Within the records that follow, restate exactly the lines from the line with "Consultant: Good idea: predicted" down to the line with "Client: Would swapping", including both. Omit the pictures.

> [Available data]
=== Begin Enclosure ===

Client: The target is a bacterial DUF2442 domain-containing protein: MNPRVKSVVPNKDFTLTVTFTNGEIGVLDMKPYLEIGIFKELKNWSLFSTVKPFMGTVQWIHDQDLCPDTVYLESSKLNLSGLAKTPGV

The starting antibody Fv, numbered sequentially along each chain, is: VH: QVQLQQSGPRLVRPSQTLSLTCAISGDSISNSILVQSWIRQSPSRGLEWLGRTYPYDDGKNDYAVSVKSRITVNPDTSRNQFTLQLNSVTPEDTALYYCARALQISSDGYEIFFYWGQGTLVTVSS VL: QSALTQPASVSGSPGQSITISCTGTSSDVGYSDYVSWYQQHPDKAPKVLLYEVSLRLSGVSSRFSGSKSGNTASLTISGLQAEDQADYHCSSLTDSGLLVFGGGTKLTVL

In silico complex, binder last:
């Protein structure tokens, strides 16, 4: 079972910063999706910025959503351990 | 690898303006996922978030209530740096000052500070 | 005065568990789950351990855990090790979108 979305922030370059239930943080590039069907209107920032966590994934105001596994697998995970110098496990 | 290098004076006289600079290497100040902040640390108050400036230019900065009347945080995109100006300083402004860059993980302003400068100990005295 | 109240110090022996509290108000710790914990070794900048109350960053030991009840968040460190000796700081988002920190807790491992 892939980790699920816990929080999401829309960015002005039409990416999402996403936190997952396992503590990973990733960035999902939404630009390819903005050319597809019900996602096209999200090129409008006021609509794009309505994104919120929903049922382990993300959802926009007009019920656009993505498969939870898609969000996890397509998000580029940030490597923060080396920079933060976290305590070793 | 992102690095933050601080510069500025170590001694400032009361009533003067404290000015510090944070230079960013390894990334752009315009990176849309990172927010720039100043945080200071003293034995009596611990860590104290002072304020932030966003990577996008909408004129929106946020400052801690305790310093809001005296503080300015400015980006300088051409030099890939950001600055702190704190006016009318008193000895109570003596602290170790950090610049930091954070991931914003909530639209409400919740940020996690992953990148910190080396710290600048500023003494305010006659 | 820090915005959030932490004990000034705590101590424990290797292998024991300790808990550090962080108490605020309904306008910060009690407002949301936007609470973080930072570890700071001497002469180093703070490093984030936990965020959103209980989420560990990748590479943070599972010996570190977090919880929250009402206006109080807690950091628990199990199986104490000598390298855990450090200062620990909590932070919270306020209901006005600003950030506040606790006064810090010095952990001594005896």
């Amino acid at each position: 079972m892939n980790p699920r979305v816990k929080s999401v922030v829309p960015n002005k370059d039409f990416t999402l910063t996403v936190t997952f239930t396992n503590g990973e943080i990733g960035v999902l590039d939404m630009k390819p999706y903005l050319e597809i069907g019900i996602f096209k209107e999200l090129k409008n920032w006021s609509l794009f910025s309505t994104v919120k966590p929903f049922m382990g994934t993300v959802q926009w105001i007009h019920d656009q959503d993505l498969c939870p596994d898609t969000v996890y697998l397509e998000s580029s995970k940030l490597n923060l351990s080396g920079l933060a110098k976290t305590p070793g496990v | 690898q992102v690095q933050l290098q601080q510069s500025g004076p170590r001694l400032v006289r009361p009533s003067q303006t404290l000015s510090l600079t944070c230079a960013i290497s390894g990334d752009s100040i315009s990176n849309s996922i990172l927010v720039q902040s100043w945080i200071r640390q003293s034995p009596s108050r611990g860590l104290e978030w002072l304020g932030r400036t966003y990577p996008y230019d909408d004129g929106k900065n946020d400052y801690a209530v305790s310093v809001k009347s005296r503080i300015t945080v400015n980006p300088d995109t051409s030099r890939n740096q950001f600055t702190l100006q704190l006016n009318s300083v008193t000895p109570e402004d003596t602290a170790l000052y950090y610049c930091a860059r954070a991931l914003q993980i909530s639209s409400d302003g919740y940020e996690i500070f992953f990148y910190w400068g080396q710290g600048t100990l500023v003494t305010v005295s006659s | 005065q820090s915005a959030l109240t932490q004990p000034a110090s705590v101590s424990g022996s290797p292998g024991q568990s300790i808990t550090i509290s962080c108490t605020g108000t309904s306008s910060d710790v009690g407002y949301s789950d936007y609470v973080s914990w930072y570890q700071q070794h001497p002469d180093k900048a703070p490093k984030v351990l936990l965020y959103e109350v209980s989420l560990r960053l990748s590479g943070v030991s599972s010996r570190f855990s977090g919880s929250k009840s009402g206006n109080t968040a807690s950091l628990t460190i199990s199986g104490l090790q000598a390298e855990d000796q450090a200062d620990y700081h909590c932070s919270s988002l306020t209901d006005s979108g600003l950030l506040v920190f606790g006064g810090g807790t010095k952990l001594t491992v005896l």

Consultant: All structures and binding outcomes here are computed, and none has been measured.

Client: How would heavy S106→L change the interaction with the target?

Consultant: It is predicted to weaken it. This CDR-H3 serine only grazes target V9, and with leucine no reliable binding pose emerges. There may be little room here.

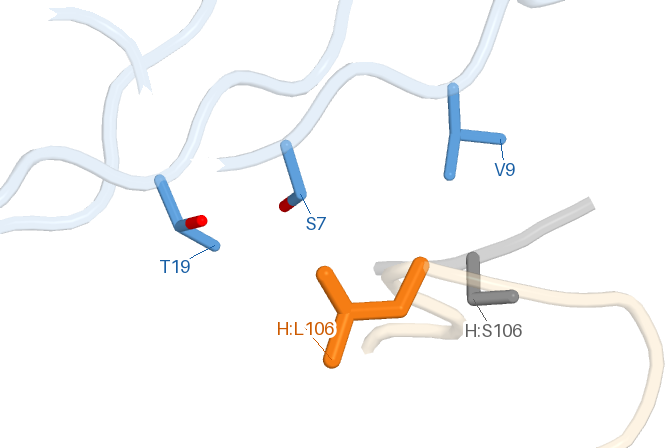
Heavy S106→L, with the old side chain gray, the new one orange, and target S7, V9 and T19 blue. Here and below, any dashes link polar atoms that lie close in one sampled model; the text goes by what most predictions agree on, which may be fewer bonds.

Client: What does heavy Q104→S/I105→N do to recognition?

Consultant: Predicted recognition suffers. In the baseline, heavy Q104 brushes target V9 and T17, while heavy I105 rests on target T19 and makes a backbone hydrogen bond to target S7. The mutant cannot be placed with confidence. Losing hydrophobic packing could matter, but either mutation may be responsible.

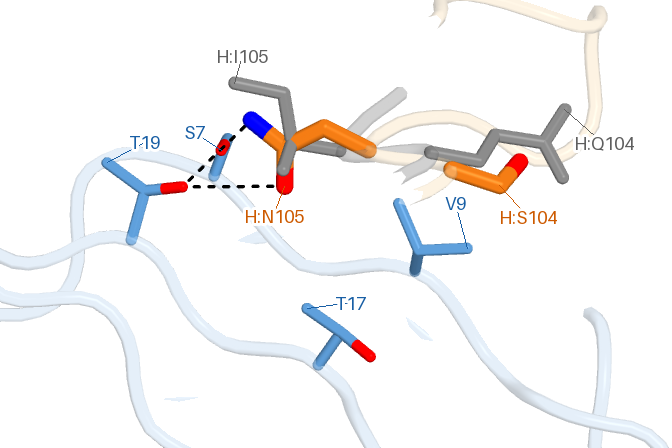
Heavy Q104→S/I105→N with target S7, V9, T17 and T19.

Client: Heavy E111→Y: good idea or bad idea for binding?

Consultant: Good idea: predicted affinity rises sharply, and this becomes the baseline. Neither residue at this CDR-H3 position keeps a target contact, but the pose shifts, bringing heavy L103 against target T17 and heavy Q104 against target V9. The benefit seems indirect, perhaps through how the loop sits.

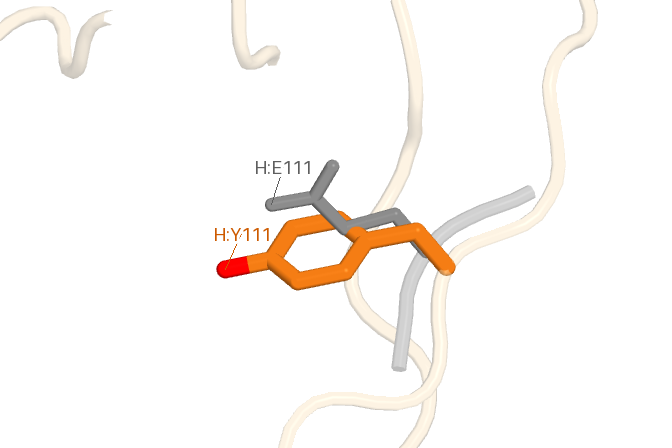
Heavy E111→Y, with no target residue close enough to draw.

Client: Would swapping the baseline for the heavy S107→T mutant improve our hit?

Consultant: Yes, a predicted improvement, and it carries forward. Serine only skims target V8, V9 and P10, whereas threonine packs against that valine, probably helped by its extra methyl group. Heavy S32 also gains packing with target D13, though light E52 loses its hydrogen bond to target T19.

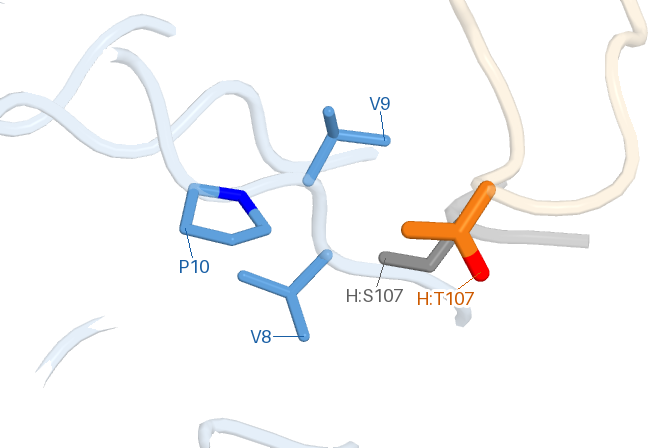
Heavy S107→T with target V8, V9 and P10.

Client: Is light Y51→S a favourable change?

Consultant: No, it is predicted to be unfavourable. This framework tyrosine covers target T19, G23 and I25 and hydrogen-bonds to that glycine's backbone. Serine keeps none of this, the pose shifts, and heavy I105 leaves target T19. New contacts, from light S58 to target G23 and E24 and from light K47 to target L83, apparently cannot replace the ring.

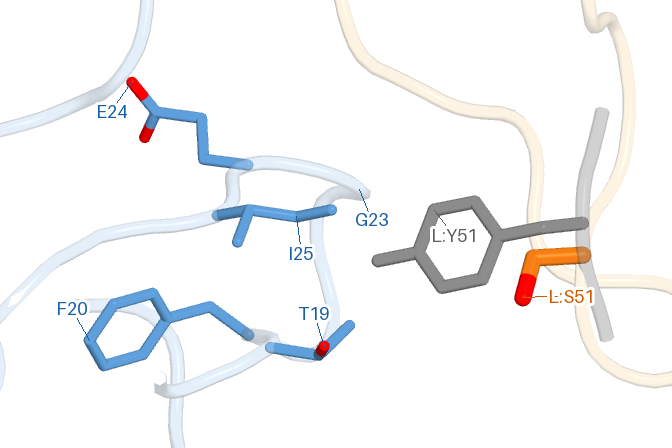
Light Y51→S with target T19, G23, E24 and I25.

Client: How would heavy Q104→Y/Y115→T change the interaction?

=== End Enclosure ===

> [Task result]
Consultant: Good idea: predicted affinity rises sharply, and this becomes the baseline. Neither residue at this CDR-H3 position keeps a target contact, but the pose shifts, bringing heavy L103 against target T17 and heavy Q104 against target V9. The benefit seems indirect, perhaps through how the loop sits.

Heavy E111→Y, with no target residue close enough to draw.

Client: Would swapping the baseline for the heavy S107→T mutant improve our hit?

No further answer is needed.